My destination: the Choices In Childbirth Concert For Healthy Birth where Every Mother Counts director Christy Turlington-Burns and pioneering Ob/Gyn Christiane Northrup, M.D. would be honored for their work raising awareness about maternity care in America and around the world. I snagged a press pass and squirreled my way up to the red carpet line next to a rookie reporter from US Weekly. (The Business Of Being Born producer and the night’s host Ricki Lake was very politely answering all his questions about her favorite products and American Idol contestants.) When it was my turn, I asked these women (and then a few more childbirth gurus I bumped into inside the party) the following question:
It can be confusing when you’re pregnant for the first time, to understand your choices in childbirth. There’s a lot of information out there. If you could give a pregnant woman one piece of advice to help get started, what would it be?
Here’s what they said:
“Connect with your self and where you are with pregnancy and childbirth–once you’re really clear on that, then make every decision after that based on what your core beliefs are. These will inform who you choose as a provider, what environment you decide to birth in…it’s really about recognizing that birth is a sacred thing that’s going to stay with you forever, you need to be really mindful about that and about the choices that you make. There is no right way to give birth, there is only the right way for you. ” – Elan McAllister, founder of Choices In Childbirth
“This is your birth. This is your pregnancy. When you’re pregnant people come up to you and touch you and tell you what to do. They did it to me and I was a board-certified ob/gyn! This is because people around you care about this new person coming into the world. But when you’re pregnant, your insides are on the outside. You need to have protection, and you need to protect your baby and your space. That’s THE MOST important thing. And from that center, you’ll know what to do.” – Dr. Christiane Northrup, obstetrician, best-selling author and all around guru when it comes to women’s health at all stages of life. I must add that Dr. Northrup is so radiant and gorgeous in person, she seemed to actually give off the color yellow. And when she answered my question she leaned right up to me, looked me in the eye and put her hand on my arm. If I had been sick, I’m pretty sure that touch would have instantly healed me.
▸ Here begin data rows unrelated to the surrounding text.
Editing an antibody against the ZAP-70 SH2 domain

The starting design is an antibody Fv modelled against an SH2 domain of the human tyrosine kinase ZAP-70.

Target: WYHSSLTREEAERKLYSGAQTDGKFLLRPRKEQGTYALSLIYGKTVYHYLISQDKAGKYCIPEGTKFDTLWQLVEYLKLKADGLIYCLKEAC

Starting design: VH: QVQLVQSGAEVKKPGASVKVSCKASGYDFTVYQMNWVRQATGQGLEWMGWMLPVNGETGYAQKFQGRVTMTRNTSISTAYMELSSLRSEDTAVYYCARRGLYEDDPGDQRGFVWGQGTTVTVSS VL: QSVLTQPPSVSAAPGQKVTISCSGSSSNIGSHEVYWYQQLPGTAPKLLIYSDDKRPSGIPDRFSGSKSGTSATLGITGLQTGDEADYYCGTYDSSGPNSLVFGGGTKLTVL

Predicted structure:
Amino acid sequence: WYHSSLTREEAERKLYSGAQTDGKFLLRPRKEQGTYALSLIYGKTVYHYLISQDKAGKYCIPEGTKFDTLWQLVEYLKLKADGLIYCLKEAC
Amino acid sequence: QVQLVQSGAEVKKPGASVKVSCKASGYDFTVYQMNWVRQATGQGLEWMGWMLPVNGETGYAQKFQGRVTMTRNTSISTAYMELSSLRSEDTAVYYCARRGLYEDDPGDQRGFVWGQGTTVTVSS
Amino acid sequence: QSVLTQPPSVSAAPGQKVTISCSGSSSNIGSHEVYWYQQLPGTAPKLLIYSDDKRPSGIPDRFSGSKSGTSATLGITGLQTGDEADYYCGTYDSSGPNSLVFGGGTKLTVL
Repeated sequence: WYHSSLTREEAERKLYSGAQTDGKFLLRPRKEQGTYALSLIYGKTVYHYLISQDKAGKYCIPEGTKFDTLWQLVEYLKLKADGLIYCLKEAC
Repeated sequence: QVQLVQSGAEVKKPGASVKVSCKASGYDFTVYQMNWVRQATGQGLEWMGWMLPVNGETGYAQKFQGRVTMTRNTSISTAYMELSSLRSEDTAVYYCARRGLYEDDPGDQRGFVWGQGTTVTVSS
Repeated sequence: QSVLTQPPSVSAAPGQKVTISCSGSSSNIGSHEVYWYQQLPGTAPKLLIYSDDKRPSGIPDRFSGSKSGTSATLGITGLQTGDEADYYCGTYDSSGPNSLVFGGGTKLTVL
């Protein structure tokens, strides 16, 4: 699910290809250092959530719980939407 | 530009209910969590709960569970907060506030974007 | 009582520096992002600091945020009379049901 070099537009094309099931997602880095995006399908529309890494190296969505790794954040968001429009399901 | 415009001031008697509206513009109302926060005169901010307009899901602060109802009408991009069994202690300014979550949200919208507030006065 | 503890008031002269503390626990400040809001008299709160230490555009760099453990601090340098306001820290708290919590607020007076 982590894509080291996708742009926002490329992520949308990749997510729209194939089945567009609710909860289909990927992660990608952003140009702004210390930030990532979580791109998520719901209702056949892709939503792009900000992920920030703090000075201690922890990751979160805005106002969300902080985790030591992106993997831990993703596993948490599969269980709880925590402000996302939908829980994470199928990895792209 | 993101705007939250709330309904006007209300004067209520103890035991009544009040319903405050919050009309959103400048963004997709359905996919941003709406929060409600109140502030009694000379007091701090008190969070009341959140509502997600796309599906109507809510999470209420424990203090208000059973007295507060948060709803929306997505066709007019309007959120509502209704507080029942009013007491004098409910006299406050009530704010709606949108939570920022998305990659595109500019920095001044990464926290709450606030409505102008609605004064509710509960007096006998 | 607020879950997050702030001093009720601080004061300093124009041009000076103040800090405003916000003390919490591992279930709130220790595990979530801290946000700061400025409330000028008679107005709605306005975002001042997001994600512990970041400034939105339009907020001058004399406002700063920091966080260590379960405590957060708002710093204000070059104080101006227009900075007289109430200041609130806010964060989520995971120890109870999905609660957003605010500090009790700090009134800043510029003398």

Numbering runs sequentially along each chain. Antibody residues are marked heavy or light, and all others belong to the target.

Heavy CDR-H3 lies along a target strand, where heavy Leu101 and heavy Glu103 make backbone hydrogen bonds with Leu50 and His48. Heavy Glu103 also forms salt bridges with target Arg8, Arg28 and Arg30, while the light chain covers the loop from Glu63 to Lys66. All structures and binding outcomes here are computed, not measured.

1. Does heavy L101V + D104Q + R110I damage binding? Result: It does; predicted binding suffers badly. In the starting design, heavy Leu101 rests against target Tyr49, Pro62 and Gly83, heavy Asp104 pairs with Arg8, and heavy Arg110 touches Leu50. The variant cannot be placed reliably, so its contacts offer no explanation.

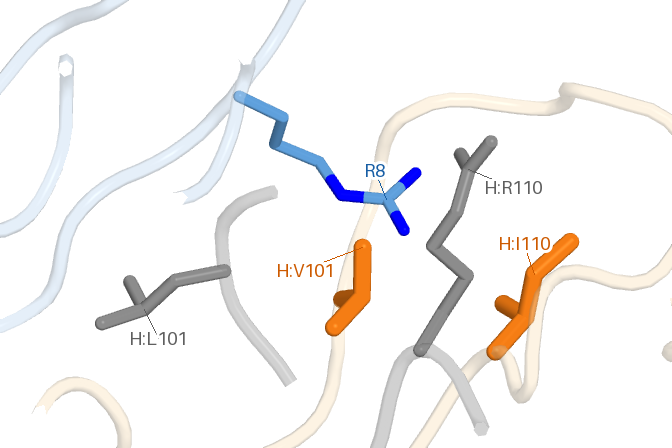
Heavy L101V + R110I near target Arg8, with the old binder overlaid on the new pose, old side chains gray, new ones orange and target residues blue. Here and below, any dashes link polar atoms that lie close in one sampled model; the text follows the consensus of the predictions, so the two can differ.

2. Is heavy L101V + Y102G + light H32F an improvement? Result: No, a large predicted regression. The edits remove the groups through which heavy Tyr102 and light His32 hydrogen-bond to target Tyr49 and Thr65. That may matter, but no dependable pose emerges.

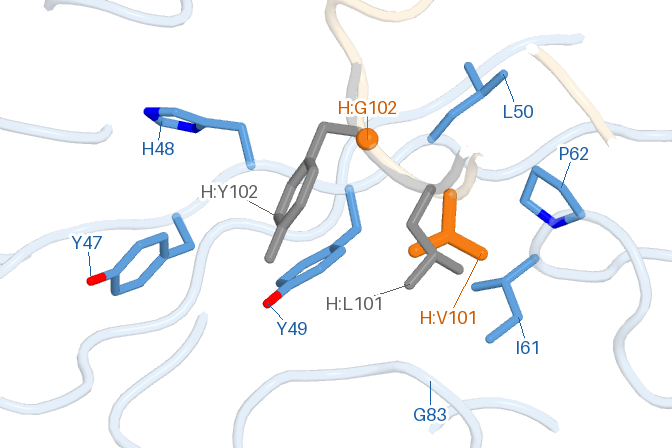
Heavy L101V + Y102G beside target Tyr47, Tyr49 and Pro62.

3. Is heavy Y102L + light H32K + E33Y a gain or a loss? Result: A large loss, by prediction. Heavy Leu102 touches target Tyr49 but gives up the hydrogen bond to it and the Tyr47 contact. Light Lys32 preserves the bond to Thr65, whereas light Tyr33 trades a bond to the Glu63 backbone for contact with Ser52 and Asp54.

“Giving birth–no matter how you do it–is a transformative experience. A new life enters the world and YOU become a mother. Try to surround yourself with people and who have respect for you, your body, and your important role in this process. Having people around you who believe in you will help you believe in yourself and trust yourself even when pregnancy and birth are new and scary. – Rachel Zucker poet, doula and co-author of the recently published “Home/Birth.”
“Besides renting our movie? (Laughter) No, it’s about doing your work.”
“It’s about getting your team… It’s all about the team. And knowing where you have choices and where you might not think you have choices. And if you’re not happy with your care providers, change. And change early!” – Ricki Lake and Abby Epstein makers of the documentary The Business Of Being Born and birth activists.
“Read my book!” Erica Lyon, author of The Big Book of Birth, and childbirth educator at Tribeca Parenting. (I think she was sort of joking, but I’m putting here because she’s absolutely right. It’s a brilliant book that quite literally walks women through the various choices and circumstances that come up in birth.)
A theme emerges: Do your home work, make your choices and surround yourself by people who genuinely support them. Sounds about right to me.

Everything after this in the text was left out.